**PROBLEM**: Across the entries, count the lines that include "Amino" and report only that number.

**INPUT DATA**:
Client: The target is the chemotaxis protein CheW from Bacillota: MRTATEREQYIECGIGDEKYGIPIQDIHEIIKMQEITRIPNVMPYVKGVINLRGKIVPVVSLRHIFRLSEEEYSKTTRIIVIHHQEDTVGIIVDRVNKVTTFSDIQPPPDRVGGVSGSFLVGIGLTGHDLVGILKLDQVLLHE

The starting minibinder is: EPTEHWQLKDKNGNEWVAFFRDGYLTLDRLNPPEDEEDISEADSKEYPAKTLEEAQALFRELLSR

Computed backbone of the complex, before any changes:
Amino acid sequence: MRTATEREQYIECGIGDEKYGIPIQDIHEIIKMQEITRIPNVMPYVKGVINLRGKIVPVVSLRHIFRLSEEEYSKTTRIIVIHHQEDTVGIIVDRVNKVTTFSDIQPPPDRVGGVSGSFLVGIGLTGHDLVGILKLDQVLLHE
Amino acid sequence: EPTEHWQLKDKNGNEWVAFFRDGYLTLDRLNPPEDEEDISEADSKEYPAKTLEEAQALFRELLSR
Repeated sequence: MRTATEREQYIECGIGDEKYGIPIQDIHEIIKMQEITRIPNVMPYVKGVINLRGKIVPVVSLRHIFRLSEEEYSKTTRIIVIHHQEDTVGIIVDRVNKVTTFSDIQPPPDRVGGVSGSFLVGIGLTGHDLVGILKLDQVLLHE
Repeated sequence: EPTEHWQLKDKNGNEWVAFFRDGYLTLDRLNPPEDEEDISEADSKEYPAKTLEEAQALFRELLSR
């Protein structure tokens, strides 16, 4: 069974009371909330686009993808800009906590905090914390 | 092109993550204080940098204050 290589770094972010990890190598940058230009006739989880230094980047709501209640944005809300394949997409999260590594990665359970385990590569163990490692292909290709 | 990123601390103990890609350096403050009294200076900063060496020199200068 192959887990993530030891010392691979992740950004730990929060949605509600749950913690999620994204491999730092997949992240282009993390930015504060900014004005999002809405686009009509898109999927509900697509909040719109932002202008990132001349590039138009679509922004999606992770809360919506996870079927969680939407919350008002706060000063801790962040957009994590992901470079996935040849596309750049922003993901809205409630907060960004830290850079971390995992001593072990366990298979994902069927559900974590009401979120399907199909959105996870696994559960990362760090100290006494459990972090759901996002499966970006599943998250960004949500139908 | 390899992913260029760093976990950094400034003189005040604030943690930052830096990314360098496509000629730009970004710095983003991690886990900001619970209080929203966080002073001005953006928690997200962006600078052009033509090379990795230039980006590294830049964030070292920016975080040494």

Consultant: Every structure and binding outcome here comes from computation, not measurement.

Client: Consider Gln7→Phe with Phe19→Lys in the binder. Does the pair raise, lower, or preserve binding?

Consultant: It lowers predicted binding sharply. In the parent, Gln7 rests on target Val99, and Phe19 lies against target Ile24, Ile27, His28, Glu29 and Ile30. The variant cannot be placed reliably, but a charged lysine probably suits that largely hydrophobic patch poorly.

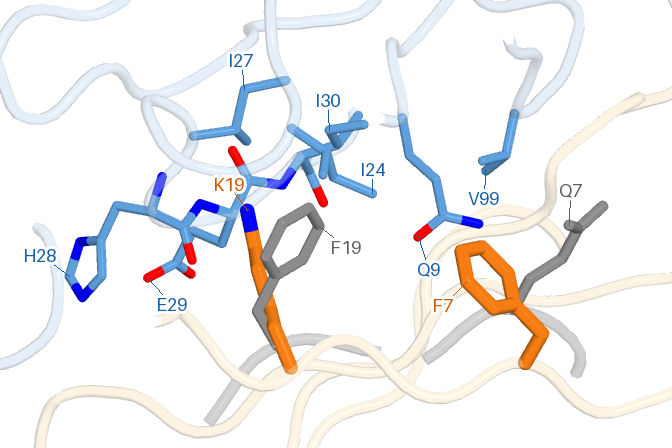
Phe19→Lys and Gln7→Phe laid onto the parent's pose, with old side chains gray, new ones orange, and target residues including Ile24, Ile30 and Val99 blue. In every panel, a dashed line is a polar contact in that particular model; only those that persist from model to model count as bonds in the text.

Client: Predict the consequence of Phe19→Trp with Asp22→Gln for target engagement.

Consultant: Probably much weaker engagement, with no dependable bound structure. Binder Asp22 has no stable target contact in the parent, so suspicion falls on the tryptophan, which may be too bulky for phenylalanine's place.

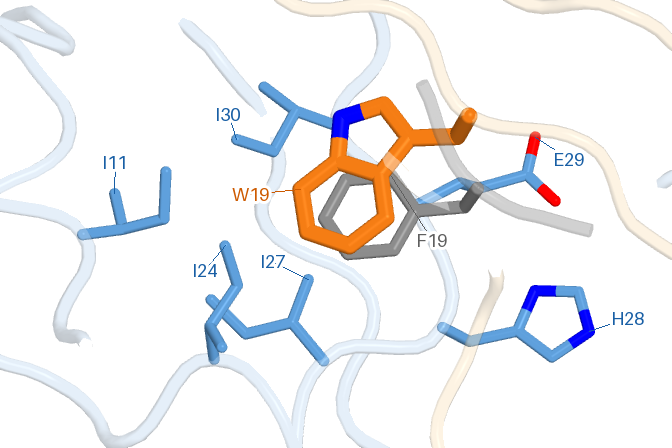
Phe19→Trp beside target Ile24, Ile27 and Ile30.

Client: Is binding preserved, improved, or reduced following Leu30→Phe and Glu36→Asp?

**SOLUTION FOR THIS TASK**: 2